# [What you are asked to do]
Search the listing below for the word "monooxygenase" and copy each line where it appears.

# [Material provided]
■ ■ ■ ■ ■

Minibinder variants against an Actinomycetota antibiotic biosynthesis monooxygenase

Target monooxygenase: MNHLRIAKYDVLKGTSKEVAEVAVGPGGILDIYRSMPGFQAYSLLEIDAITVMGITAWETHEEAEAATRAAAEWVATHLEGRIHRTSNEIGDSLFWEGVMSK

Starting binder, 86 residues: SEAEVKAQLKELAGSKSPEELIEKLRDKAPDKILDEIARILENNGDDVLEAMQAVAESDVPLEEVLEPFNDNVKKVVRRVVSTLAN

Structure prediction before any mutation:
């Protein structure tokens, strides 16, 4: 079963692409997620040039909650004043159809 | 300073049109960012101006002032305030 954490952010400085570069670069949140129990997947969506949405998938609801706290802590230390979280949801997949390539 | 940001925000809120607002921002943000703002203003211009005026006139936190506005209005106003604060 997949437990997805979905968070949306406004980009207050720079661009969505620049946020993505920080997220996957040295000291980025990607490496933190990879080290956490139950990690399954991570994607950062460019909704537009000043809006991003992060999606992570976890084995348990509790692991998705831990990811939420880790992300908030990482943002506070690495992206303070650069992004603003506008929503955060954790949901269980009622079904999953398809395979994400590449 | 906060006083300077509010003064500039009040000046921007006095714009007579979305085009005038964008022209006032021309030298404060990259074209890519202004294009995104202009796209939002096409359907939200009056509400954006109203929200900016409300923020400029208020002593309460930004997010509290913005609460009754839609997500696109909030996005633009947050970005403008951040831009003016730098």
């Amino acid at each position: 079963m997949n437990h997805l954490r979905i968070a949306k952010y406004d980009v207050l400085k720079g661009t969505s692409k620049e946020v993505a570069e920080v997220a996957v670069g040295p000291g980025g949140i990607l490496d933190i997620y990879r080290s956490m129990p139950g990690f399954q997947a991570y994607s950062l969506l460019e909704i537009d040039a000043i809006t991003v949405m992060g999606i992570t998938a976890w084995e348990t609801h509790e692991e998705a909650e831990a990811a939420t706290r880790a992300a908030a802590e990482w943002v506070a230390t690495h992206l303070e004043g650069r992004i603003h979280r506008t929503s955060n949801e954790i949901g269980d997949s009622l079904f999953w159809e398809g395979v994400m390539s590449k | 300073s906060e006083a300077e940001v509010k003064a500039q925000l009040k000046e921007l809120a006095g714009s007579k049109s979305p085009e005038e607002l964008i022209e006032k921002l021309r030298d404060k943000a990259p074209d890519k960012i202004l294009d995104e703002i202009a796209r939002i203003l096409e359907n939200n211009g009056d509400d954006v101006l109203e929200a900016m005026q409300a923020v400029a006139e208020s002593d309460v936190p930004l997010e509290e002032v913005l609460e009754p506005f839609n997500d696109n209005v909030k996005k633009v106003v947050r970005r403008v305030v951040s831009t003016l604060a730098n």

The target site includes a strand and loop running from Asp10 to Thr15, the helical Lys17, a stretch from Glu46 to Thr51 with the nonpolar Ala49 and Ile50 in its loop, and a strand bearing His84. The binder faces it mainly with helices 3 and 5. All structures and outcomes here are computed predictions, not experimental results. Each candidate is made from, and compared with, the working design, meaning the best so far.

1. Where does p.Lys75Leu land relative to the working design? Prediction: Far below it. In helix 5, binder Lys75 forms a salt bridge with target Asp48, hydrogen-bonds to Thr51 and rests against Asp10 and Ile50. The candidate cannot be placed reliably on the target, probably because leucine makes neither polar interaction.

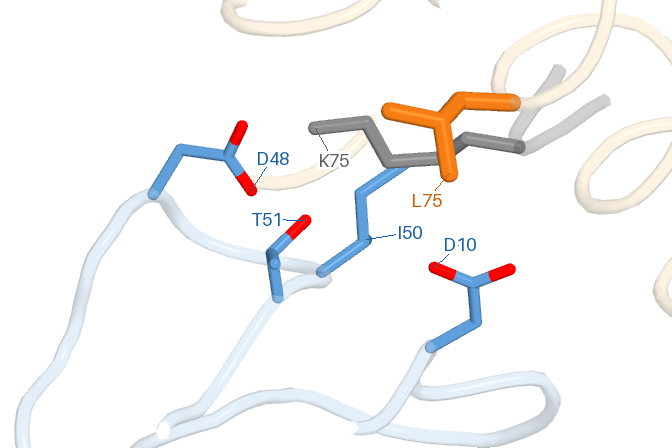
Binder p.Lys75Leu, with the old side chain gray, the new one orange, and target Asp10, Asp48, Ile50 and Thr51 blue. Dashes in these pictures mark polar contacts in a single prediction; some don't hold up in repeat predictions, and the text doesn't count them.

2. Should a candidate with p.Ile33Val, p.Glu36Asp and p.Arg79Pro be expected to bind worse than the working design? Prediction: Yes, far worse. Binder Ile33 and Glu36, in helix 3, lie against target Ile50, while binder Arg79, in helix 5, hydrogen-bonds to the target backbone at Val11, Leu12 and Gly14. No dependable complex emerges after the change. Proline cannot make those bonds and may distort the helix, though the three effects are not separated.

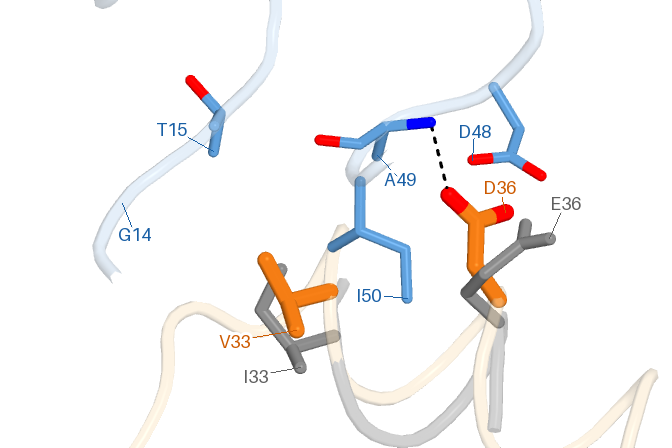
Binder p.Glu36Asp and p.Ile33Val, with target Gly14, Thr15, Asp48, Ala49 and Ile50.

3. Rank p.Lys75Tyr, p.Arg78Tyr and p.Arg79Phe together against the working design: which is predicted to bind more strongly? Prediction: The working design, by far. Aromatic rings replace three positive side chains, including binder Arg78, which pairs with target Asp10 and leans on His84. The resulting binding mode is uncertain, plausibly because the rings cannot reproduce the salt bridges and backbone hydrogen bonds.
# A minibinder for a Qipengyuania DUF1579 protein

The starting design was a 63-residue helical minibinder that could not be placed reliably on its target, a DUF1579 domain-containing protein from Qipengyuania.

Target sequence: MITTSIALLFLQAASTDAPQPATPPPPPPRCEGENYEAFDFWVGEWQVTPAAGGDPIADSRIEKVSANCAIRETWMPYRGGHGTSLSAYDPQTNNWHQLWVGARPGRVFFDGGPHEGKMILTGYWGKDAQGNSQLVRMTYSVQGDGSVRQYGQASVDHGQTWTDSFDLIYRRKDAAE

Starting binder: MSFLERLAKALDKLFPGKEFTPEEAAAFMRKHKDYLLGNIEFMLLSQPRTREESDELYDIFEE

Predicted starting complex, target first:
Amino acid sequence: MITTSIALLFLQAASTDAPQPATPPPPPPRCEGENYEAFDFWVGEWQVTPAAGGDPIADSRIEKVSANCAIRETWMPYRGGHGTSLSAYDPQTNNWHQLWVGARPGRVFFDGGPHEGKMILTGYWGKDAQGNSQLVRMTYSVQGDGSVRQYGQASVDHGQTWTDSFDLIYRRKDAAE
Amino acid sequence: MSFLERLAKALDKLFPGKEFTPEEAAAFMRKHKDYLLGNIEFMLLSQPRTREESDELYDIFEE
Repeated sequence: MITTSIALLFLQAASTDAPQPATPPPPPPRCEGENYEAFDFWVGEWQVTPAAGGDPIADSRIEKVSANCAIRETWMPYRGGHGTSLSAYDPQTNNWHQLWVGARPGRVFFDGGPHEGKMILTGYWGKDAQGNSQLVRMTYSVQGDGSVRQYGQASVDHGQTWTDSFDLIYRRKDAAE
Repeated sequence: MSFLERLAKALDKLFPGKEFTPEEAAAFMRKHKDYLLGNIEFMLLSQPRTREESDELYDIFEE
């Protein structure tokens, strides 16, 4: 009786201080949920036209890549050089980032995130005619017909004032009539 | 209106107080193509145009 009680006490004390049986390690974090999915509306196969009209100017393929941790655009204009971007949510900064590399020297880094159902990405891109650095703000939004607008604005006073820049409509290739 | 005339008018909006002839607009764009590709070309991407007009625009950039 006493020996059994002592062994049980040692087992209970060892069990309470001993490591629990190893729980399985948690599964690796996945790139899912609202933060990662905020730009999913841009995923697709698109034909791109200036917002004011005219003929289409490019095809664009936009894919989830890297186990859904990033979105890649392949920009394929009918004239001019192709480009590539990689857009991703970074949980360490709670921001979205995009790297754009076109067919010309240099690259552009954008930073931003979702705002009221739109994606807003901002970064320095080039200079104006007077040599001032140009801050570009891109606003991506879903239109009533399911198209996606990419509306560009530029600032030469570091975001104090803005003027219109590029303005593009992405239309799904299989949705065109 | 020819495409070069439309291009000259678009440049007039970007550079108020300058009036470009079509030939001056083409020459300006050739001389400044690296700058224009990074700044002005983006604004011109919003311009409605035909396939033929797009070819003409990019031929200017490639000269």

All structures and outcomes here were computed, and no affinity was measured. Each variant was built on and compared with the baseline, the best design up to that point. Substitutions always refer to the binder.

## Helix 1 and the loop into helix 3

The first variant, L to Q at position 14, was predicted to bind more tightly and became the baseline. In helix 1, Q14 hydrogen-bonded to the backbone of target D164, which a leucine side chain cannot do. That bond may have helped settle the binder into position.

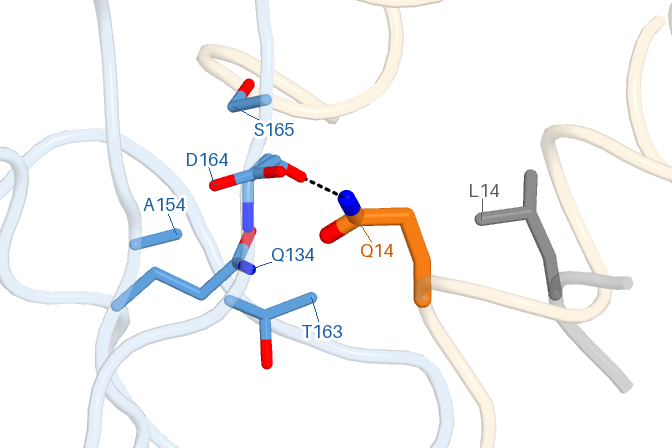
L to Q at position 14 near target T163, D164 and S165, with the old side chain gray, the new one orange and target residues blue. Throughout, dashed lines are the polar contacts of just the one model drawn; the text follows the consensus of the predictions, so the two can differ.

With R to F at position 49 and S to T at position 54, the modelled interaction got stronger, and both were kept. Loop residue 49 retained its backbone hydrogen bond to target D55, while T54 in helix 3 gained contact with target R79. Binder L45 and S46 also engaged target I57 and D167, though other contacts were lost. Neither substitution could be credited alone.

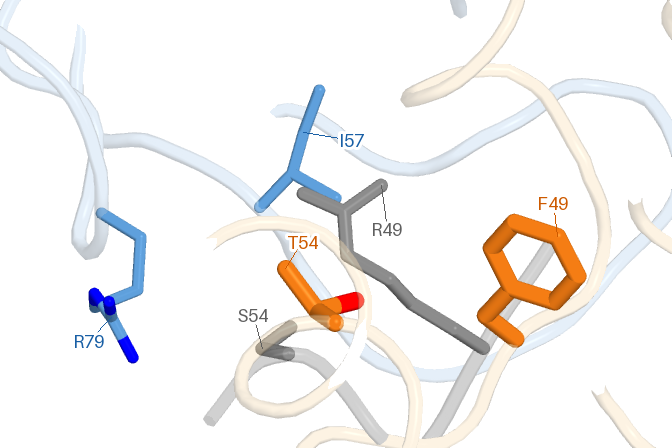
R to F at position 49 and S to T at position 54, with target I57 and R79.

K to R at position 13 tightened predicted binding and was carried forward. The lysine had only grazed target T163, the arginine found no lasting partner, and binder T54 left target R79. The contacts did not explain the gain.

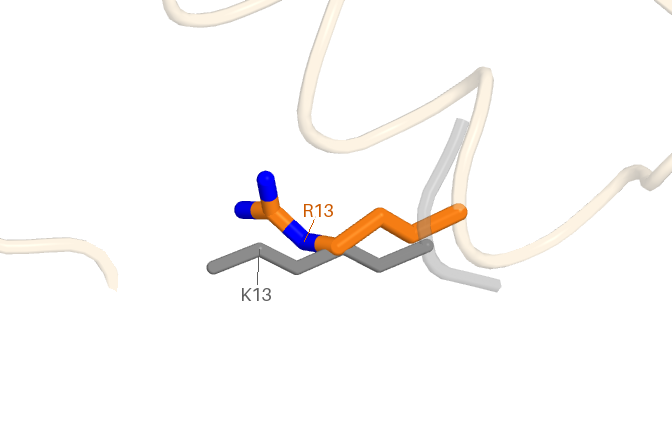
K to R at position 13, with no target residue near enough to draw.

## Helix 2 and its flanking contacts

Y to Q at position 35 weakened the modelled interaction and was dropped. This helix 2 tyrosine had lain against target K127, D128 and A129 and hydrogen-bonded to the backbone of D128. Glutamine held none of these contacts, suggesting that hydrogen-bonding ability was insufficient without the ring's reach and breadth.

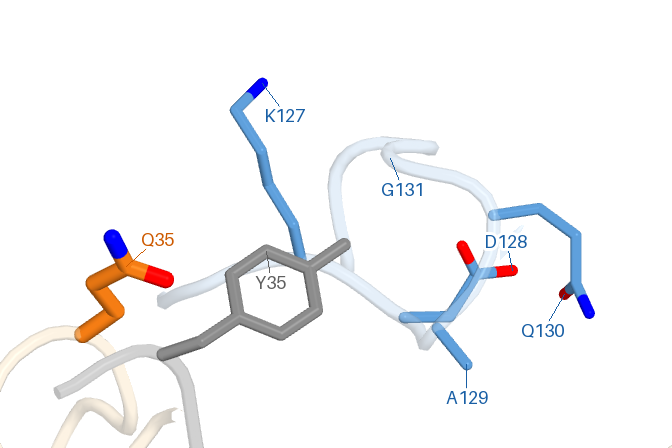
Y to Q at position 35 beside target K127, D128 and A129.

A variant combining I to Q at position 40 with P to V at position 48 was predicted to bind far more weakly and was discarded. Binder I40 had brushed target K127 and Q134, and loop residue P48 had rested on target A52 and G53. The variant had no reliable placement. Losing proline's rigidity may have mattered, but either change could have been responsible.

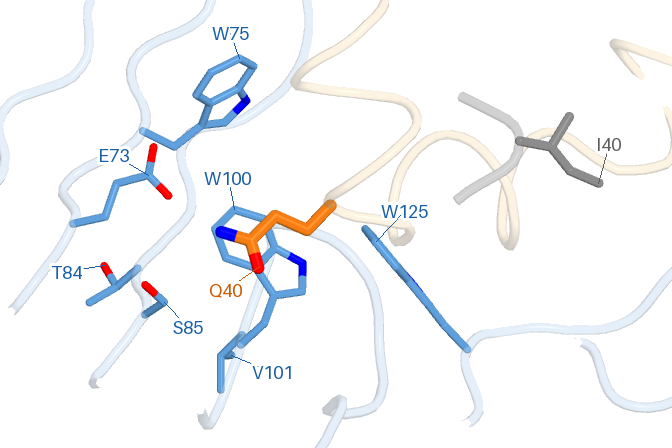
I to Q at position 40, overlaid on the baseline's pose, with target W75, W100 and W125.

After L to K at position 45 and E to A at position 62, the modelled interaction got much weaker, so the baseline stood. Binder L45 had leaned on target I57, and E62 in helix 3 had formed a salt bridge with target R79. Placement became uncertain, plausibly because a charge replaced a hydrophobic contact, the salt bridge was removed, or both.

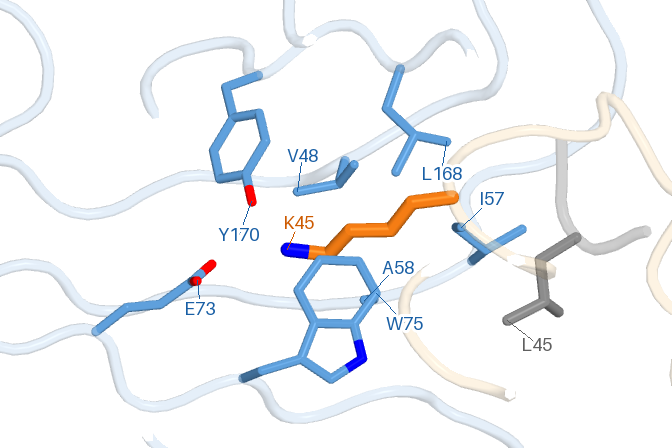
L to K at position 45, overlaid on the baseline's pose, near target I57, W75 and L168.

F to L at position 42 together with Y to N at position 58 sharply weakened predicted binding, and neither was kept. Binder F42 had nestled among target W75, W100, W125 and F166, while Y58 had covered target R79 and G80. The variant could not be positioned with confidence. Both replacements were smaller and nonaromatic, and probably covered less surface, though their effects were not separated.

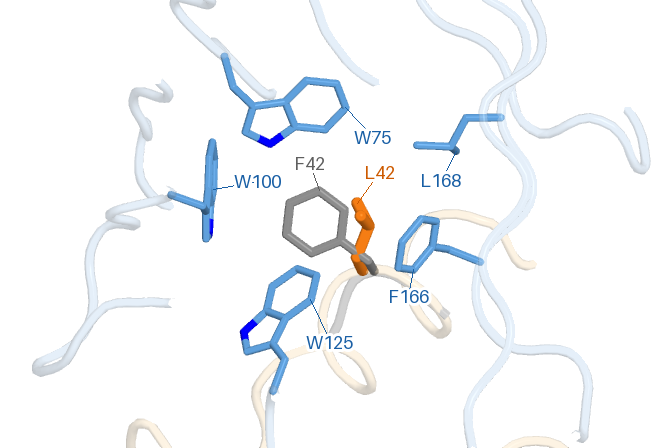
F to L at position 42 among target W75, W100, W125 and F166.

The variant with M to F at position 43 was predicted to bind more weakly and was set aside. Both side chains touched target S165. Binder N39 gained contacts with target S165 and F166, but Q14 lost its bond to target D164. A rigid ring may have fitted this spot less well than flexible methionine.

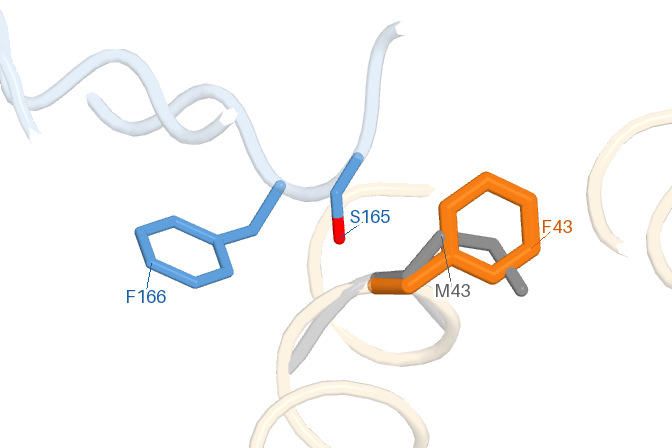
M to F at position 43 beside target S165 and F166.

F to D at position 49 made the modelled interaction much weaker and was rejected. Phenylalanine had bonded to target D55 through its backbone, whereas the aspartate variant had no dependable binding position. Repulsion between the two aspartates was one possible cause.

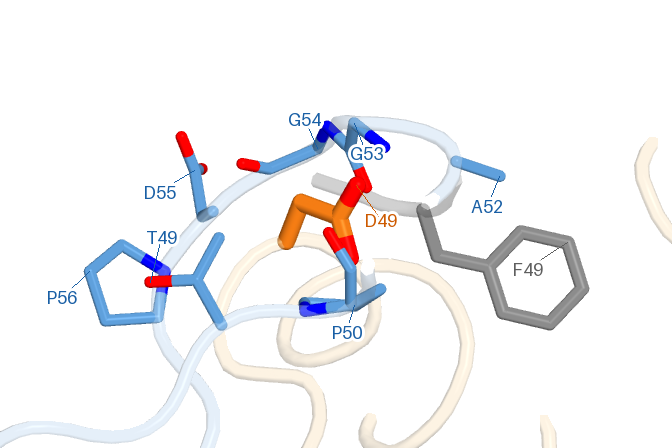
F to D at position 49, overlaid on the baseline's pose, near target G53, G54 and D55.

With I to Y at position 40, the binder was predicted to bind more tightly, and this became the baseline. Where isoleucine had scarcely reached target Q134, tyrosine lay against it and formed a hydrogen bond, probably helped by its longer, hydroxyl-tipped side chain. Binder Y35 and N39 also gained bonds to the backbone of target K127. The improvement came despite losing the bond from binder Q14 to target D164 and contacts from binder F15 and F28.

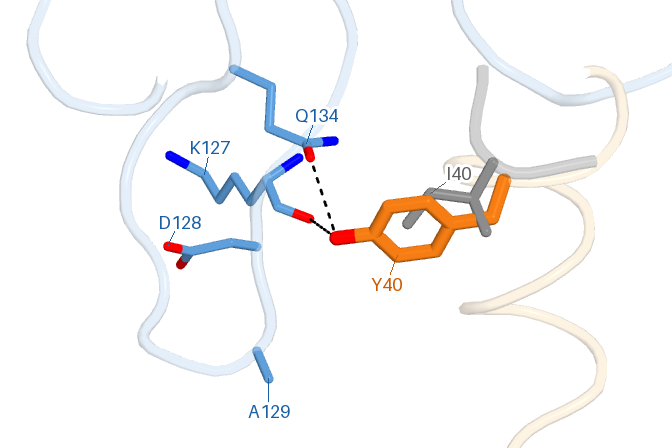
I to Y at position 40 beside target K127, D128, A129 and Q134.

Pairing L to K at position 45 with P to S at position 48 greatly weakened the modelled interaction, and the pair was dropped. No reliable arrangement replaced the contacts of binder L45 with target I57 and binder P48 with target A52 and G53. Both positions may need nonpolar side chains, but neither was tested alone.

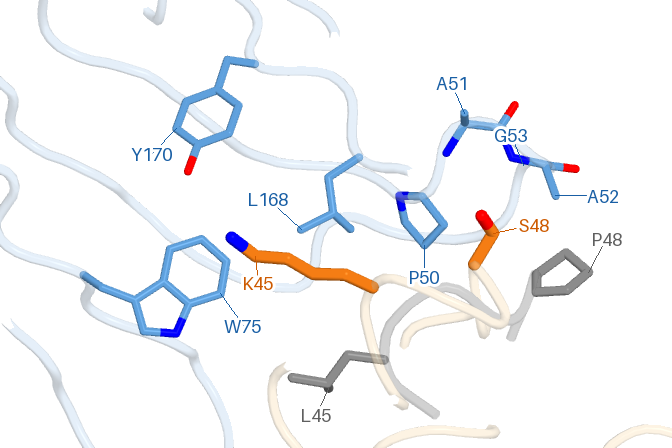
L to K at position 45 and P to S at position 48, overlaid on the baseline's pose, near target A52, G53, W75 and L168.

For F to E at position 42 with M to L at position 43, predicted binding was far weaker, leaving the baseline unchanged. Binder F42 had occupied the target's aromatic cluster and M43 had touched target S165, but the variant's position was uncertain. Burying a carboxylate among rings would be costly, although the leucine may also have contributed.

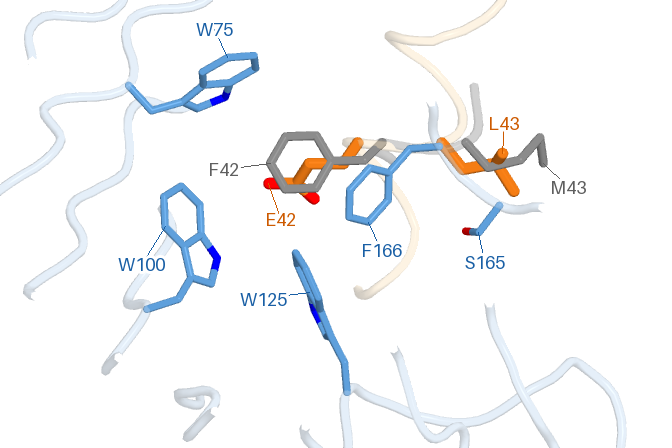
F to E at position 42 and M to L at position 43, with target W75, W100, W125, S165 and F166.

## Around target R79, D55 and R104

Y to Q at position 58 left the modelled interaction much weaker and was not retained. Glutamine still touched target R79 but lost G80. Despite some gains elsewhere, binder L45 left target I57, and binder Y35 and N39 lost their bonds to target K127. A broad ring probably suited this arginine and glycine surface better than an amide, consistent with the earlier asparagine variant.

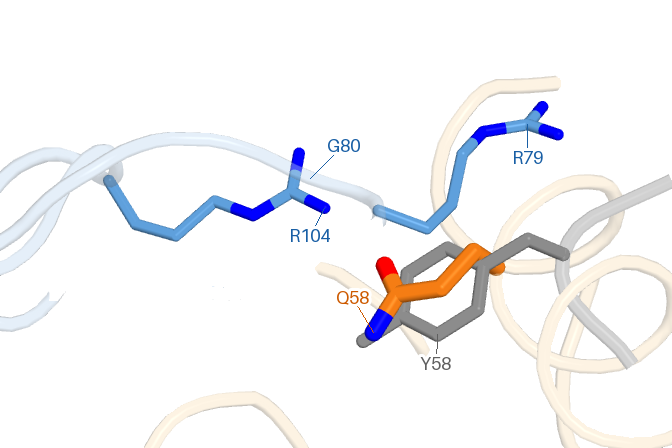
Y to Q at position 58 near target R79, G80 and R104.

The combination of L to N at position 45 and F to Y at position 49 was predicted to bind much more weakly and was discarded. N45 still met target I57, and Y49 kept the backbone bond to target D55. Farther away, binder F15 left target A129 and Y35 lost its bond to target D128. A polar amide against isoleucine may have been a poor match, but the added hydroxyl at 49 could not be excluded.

■ ■ ■ ■ ■

# [Task answer]
Minibinder variants against an Actinomycetota antibiotic biosynthesis monooxygenase
Target monooxygenase: MNHLRIAKYDVLKGTSKEVAEVAVGPGGILDIYRSMPGFQAYSLLEIDAITVMGITAWETHEEAEAATRAAAEWVATHLEGRIHRTSNEIGDSLFWEGVMSK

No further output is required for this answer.